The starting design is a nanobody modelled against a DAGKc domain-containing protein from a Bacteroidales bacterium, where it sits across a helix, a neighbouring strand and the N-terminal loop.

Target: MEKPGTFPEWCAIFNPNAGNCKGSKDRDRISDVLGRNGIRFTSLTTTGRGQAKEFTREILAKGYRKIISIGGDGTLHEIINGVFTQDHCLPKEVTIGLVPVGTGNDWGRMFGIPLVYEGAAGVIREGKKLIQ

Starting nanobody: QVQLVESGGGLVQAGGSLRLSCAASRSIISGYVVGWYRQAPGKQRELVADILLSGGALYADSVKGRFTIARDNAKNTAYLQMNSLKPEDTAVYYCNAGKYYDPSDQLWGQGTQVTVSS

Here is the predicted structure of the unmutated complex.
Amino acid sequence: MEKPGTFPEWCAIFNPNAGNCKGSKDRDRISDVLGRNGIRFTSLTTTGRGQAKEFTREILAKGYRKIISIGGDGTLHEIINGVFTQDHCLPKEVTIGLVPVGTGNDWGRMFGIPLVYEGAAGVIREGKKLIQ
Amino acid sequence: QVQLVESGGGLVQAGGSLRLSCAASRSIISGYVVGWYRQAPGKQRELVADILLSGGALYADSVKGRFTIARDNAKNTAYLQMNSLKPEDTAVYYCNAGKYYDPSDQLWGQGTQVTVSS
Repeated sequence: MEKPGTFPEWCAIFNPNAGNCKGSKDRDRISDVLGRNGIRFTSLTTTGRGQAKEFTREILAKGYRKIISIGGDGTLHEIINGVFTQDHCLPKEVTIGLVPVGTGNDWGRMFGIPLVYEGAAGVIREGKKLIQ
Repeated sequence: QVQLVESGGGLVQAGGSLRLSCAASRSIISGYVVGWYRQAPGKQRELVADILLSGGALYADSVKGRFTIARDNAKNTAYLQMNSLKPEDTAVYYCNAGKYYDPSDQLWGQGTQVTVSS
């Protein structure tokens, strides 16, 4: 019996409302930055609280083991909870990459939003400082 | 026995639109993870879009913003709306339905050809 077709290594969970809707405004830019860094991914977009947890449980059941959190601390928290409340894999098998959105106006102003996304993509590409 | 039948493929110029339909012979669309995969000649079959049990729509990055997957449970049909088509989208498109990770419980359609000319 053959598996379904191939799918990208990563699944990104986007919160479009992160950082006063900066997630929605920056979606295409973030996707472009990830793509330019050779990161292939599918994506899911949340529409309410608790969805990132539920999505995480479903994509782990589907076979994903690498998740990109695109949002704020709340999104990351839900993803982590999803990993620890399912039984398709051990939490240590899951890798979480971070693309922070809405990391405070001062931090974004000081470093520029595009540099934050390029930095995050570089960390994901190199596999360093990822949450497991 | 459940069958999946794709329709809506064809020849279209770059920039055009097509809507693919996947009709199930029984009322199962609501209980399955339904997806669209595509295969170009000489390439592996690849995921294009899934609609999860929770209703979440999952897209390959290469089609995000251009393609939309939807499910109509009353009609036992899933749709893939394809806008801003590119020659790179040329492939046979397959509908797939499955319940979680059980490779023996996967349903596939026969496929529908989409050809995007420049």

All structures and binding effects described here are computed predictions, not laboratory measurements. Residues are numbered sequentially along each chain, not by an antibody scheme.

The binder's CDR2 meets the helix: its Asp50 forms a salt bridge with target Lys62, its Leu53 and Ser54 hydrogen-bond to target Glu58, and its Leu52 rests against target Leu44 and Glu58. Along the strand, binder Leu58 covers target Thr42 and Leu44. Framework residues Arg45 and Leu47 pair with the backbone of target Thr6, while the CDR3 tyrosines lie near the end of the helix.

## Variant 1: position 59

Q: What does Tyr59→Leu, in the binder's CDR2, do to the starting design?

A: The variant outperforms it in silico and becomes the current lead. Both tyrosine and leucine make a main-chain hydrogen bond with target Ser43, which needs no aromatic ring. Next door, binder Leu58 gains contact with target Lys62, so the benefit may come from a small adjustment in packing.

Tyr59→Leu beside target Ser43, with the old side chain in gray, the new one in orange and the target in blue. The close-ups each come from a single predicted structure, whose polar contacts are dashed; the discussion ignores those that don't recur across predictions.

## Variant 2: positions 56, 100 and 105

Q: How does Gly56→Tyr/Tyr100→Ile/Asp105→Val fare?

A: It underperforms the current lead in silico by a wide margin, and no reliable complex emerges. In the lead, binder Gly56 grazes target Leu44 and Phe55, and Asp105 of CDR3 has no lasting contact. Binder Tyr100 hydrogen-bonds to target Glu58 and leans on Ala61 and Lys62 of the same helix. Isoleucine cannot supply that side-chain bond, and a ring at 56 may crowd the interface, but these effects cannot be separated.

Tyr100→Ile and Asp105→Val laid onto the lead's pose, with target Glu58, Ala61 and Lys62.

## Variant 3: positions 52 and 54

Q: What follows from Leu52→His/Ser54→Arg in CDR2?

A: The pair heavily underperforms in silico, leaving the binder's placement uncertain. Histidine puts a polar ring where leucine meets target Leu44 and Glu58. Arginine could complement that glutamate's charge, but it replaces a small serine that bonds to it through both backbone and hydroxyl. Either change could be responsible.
--
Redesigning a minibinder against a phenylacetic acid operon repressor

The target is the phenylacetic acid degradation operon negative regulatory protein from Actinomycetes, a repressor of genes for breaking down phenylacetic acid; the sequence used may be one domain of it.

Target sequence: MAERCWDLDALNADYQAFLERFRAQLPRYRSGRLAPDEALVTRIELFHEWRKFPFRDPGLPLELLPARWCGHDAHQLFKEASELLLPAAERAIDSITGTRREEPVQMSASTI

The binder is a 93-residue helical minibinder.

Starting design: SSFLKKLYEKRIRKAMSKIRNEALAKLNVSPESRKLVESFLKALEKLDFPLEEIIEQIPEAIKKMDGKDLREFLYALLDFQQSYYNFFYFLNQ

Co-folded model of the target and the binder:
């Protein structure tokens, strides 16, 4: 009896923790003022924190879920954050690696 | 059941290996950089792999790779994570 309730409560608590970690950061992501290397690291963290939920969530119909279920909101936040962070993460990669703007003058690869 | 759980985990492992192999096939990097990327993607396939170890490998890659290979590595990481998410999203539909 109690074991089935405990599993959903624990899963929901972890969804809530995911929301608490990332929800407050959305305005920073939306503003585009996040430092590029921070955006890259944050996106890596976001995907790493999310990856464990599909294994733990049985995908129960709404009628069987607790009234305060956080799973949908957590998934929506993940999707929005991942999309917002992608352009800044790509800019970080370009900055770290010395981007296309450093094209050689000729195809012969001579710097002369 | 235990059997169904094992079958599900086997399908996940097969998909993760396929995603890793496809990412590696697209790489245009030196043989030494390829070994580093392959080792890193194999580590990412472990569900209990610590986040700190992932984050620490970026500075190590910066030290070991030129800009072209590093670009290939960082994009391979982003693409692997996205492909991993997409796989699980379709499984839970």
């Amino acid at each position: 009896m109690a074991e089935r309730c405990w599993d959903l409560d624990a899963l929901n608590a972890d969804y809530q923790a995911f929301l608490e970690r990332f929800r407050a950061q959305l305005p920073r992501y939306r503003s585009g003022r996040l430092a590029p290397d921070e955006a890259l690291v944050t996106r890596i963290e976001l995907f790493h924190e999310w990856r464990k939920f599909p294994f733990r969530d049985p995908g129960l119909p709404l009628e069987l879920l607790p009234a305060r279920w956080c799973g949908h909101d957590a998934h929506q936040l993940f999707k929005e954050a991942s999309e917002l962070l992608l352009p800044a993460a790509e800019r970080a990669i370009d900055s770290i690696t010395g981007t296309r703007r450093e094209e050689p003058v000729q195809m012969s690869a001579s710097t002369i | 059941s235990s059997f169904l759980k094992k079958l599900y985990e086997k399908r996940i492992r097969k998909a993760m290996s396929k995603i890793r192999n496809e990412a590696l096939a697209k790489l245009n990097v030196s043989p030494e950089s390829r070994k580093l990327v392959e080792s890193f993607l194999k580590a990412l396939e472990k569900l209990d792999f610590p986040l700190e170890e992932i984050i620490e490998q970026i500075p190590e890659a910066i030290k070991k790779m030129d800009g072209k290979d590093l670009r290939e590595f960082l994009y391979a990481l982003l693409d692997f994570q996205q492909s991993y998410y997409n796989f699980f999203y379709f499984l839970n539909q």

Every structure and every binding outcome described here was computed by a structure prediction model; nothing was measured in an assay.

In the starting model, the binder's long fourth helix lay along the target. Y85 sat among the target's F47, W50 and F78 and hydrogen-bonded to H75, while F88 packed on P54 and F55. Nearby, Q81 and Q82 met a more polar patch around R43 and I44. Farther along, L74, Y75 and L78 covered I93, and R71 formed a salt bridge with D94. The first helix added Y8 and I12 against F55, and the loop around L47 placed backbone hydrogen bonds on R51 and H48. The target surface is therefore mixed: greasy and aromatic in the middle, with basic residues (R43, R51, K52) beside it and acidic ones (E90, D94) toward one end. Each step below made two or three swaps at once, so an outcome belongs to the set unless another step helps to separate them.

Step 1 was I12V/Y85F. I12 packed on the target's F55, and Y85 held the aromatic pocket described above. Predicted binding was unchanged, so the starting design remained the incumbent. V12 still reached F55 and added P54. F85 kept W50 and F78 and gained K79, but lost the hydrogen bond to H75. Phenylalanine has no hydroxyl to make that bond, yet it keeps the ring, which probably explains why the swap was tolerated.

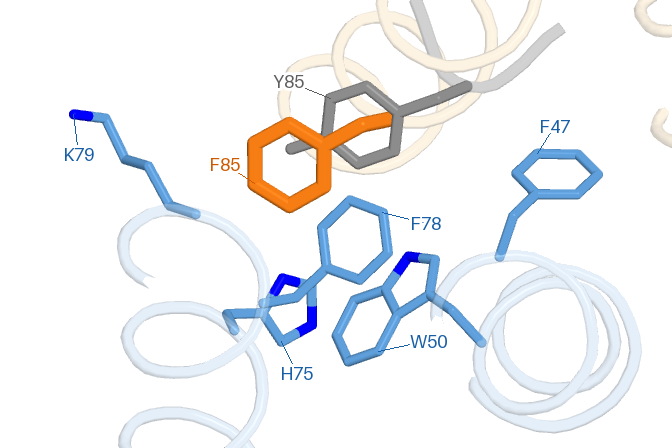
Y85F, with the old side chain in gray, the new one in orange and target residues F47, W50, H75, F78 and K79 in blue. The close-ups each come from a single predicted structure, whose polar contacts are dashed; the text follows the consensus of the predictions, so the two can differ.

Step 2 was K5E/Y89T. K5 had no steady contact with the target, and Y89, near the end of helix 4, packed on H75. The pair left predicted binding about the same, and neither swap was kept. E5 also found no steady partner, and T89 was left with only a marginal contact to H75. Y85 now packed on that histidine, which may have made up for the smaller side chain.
==
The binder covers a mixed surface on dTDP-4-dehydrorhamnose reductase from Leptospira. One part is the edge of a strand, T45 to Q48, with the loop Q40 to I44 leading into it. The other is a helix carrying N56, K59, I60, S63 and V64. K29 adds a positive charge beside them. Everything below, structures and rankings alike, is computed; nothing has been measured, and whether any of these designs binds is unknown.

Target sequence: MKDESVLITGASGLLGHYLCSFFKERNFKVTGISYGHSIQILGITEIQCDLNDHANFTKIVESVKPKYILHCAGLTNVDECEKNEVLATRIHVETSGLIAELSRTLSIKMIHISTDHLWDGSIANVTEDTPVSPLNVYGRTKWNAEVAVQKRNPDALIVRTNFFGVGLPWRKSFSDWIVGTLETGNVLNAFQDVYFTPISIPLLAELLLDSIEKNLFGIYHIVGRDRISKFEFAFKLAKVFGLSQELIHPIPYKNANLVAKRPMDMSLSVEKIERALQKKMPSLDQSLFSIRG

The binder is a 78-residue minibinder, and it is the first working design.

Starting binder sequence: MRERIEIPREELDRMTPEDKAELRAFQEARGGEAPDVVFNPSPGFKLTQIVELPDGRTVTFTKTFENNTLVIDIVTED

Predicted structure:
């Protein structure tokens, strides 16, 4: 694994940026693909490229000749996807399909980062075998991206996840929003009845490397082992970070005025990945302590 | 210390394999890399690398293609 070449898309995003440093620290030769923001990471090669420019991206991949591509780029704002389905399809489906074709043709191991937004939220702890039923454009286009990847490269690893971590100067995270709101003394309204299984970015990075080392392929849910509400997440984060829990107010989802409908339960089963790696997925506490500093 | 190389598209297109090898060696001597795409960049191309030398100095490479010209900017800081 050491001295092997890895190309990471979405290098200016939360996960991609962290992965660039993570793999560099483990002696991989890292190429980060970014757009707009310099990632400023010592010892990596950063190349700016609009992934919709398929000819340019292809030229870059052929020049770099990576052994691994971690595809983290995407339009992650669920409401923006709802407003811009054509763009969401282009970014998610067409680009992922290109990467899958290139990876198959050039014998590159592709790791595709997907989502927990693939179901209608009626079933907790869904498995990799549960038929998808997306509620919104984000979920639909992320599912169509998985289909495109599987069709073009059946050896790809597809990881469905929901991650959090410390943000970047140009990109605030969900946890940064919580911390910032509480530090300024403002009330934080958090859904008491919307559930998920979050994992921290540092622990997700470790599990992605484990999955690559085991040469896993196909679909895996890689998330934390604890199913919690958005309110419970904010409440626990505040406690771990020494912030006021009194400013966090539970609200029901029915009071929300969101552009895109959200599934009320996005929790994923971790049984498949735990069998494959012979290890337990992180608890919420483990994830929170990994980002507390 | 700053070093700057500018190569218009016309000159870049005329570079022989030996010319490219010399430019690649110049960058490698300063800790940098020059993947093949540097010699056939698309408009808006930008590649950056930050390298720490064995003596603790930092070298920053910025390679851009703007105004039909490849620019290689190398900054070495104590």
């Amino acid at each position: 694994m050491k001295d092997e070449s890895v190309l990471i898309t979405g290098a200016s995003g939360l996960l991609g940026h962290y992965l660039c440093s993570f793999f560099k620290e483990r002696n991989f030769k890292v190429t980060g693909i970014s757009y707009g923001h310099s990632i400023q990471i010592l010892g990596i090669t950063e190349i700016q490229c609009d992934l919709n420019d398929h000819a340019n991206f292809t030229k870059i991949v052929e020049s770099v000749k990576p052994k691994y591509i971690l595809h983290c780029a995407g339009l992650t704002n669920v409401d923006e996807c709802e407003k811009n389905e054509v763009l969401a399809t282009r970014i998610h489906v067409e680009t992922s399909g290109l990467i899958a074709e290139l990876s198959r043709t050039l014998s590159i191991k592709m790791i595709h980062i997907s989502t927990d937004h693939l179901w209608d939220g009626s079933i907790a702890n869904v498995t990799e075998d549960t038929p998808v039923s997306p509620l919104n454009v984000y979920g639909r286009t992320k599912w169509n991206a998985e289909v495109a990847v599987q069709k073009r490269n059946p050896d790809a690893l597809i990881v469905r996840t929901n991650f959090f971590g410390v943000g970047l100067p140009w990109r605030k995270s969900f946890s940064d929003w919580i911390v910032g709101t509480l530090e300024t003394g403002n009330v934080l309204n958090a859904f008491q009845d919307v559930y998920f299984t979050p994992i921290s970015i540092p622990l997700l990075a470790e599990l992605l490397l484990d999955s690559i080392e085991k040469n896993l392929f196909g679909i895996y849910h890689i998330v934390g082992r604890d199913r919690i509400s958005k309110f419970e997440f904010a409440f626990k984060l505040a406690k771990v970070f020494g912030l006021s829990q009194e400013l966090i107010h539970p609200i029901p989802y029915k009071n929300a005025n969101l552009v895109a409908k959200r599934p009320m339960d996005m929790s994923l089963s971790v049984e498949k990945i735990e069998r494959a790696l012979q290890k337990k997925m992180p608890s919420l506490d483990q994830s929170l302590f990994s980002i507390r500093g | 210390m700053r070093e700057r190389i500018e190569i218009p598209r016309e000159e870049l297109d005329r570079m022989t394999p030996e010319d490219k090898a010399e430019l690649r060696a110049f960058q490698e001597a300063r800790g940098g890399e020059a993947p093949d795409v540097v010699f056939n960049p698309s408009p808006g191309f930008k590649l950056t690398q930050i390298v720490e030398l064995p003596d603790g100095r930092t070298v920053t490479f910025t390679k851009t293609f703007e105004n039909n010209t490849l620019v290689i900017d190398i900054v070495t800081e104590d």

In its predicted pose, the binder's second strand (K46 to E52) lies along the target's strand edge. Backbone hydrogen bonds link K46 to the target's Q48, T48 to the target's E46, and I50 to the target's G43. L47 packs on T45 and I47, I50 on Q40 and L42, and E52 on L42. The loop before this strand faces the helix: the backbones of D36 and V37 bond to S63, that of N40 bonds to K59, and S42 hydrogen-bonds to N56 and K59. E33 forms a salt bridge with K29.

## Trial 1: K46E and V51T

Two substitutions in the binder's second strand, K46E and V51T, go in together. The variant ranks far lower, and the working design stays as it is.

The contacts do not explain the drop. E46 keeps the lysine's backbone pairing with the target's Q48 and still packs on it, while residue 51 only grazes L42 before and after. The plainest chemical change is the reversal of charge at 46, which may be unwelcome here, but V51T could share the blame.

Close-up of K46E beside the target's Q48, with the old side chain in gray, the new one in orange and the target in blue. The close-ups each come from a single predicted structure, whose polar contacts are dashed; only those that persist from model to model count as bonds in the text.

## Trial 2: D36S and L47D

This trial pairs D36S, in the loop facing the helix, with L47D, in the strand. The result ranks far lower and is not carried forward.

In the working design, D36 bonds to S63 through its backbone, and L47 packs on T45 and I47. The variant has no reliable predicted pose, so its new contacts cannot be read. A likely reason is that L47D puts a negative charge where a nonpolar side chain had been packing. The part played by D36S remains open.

> **Task objective**:
Go through the records above. Copy each line in which the string "beside" appears.

> **Output for this exercise**:
Tyr59→Leu beside target Ser43, with the old side chain in gray, the new one in orange and the target in blue. The close-ups each come from a single predicted structure, whose polar contacts are dashed; the discussion ignores those that don't recur across predictions.
In the starting model, the binder's long fourth helix lay along the target. Y85 sat among the target's F47, W50 and F78 and hydrogen-bonded to H75, while F88 packed on P54 and F55. Nearby, Q81 and Q82 met a more polar patch around R43 and I44. Farther along, L74, Y75 and L78 covered I93, and R71 formed a salt bridge with D94. The first helix added Y8 and I12 against F55, and the loop around L47 placed backbone hydrogen bonds on R51 and H48. The target surface is therefore mixed: greasy and aromatic in the middle, with basic residues (R43, R51, K52) beside it and acidic ones (E90, D94) toward one end. Each step below made two or three swaps at once, so an outcome belongs to the set unless another step helps to separate them.
The binder covers a mixed surface on dTDP-4-dehydrorhamnose reductase from Leptospira. One part is the edge of a strand, T45 to Q48, with the loop Q40 to I44 leading into it. The other is a helix carrying N56, K59, I60, S63 and V64. K29 adds a positive charge beside them. Everything below, structures and rankings alike, is computed; nothing has been measured, and whether any of these designs binds is unknown.
Close-up of K46E beside the target's Q48, with the old side chain in gray, the new one in orange and the target in blue. The close-ups each come from a single predicted structure, whose polar contacts are dashed; only those that persist from model to model count as bonds in the text.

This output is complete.